肾脏出问题的人,面色常会黄灰,和常人差别明显,肉眼能轻松分辨。
苏予宁顺着沾喜气的话头,朝窗户外望去。
楼层的高度差,轻松把草坪全貌尽收眼底。
视线飞快掠过,并未找到脸色病态的男人。
反倒惊觉,别墅正面的草坪空空如也,而草坪深处——别墅背面区域的人多了一倍。
她瞥了墙上的时钟,距离她进入庄园已经过去四十分钟。
草坪上的男女举着香槟杯,站位不自觉地围绕寿星,应该是接近庆生时间,众人来到在聚会主场地。
“我就是今夜订婚的女方,叶知秋,苏女士幸会。”
叶知秋姿态从容,眼神清亮又坦荡,主动伸出手以示友好。
苏予宁讶然,抬手轻握了一下对方手。
“你怎么知道我姓苏?”
叶知秋的话语和她神情一样坦诚。
“剿灭仁心案件的大英雄,只要看新闻,想不认识都难。”
苏予宁仔细观察了对方眼底的情绪,只有欣赏,没有探究的打量。
叶知秋不懂苏予宁为什么在听完她的回答后,神情突然变得警惕。
但还是贴心地回答订婚男方的下落。
“钱屿身体不好,不能久站,在贺寿正式开始前,一般都在房间内休息。
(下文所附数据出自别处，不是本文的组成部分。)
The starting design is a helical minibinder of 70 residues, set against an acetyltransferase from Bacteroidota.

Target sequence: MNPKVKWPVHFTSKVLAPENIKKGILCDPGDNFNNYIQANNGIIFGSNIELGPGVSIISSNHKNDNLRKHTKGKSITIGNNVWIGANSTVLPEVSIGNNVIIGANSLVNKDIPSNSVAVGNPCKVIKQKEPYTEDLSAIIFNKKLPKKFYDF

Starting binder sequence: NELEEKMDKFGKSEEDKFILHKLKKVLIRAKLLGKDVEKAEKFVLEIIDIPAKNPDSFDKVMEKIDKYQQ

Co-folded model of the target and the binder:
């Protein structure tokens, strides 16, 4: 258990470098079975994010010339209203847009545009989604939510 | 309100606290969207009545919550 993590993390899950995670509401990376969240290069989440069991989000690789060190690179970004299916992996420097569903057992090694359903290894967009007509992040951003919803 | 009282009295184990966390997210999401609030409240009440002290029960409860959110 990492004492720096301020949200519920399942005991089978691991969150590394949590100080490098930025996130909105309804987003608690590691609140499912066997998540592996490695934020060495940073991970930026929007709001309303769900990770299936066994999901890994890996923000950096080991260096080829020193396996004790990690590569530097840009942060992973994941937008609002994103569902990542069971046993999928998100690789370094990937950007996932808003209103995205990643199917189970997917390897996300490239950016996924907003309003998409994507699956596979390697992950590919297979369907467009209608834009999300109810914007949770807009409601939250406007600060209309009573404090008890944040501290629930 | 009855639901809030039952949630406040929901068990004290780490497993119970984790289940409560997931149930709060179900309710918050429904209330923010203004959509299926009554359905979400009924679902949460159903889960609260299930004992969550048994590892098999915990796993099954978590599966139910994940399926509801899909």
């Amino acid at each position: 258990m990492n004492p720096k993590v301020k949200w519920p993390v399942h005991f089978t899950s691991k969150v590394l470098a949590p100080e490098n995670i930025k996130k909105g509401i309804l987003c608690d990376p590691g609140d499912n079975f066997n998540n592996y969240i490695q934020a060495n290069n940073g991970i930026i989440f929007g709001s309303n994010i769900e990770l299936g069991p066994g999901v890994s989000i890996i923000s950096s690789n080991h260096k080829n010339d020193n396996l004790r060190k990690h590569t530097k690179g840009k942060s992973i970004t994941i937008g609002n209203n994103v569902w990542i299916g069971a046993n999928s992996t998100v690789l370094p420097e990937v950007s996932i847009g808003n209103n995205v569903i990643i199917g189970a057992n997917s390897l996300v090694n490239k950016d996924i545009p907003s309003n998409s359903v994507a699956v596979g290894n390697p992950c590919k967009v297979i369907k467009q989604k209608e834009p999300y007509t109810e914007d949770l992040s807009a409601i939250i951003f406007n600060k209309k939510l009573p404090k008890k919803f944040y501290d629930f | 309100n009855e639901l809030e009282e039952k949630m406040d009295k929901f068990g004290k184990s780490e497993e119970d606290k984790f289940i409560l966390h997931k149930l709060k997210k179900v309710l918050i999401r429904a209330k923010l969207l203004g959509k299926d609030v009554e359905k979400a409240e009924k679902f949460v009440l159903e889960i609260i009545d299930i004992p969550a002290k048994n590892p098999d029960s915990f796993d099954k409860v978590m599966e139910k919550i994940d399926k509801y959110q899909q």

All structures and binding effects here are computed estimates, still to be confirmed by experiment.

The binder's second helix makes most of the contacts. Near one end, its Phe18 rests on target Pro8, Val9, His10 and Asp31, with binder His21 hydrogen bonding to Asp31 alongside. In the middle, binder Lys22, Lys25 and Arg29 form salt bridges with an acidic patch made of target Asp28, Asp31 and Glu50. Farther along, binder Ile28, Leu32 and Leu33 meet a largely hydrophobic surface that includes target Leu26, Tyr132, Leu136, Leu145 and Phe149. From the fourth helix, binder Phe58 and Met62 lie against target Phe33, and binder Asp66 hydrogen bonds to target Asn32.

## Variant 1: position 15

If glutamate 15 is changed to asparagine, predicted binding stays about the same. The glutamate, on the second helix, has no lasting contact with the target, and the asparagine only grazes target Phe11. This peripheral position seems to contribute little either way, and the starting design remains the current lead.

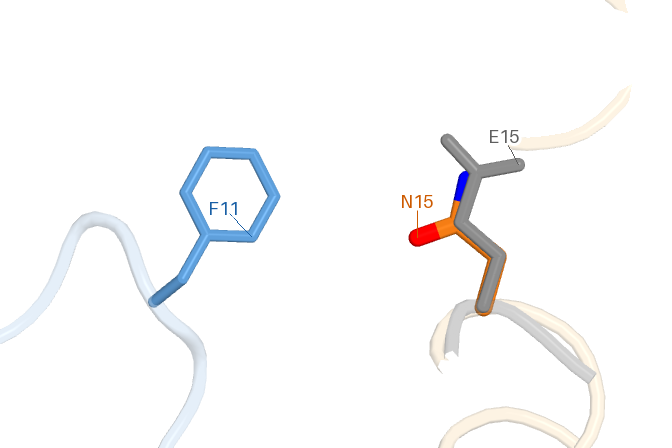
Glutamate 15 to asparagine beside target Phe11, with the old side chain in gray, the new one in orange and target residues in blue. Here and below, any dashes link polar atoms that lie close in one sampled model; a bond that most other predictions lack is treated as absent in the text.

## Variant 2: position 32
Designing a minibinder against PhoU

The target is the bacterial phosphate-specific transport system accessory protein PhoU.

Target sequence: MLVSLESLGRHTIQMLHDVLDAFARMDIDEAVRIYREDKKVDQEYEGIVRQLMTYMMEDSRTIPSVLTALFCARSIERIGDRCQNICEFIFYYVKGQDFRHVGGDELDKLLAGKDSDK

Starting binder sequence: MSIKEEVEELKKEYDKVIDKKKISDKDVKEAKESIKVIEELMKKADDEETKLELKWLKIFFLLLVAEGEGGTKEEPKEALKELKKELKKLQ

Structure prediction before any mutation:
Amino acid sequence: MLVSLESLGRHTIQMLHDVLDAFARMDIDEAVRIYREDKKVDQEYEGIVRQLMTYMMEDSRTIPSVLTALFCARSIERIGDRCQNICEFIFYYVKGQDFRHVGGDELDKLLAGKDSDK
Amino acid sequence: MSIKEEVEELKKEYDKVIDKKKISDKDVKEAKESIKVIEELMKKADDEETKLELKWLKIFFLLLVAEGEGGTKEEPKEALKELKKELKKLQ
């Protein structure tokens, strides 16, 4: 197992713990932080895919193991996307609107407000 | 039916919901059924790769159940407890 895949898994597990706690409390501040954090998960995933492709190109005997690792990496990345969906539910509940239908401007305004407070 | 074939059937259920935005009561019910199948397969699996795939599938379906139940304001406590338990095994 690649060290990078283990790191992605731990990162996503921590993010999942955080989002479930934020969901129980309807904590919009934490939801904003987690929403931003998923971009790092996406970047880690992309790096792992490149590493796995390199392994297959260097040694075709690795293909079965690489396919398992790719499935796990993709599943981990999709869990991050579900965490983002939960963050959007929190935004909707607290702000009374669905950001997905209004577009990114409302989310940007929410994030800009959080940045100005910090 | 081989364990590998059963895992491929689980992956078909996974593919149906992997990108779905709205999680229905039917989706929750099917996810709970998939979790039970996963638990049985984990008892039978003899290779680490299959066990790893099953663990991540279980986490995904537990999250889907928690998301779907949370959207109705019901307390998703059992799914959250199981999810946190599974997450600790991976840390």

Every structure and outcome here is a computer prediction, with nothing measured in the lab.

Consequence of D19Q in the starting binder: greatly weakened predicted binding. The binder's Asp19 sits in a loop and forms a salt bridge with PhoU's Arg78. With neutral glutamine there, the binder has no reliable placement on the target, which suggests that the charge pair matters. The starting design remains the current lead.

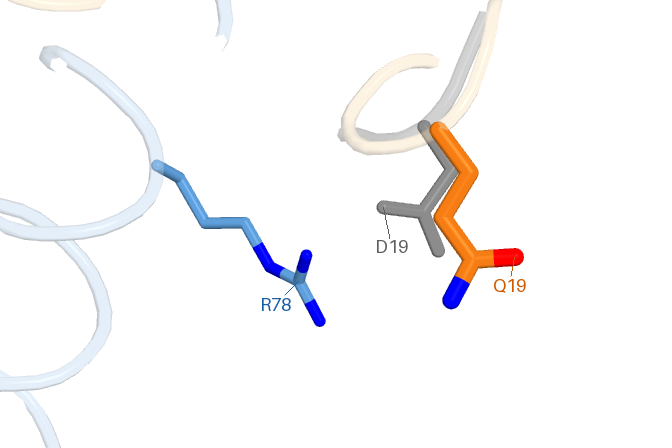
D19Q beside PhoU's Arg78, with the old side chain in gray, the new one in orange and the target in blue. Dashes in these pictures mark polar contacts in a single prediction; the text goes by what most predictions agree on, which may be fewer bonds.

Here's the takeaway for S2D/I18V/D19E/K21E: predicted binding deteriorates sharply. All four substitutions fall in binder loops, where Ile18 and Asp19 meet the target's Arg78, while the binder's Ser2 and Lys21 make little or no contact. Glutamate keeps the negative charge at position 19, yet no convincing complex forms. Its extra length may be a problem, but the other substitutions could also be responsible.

”
一件事可以说是巧合,两个关键信息都对上,结果接近必然。
今夜聚会的寿星,就是钱老板!
苏予宁心头一跳。
难怪他看自己的神情充满恶意。
雇佣机车男的幕后黑手,会不会就是他?
两人抵达叶知秋的衣帽间,苏予宁收起杂乱的思绪,脸上挂起作为宾客的礼貌笑容。
衣帽间内衣物排布满满当当,一面墙的服饰错落陈列。
其中单列一排西装尤为惹眼,件件别具一格,透着独有的质感与特色。
她征得衣橱主人的同意后,好奇地扫过这一排西装。
“竟然同一类的衣服形式,可以有这么多不同的设计,感觉很多在市面上都没见过。”
笑意爬上叶知秋的眉梢,语气满是对自己的笃定和自信。
“当然,我的职业就是服装设计师,这些是我的作品。”
苏予宁顺着话音望向叶知秋。
挺括的西装勾勒出她挺拔匀称的身姿,一身装扮兼具果敢气场和女人柔美的特质。
作为服装设计师,她的专业能力堪称一绝,和市面上普通设计师拉开了断层差距。
“知秋姐,你好像独爱西装。”
叶知秋抬手虚扶了一把挂衣杆,目光柔软扫过一排西装。
“是,只有剪裁利落的西装,才能给我安全感,像一层不容他人欺辱的保护壳。”
苏予宁拍了拍她的肩,莫名能理解她的心境。
这份无声的慰藉,让本就对她心存好感的叶知秋,态度愈亲近。
她按下衣杆的自动按钮,不假思索地取下一件未开封的西装。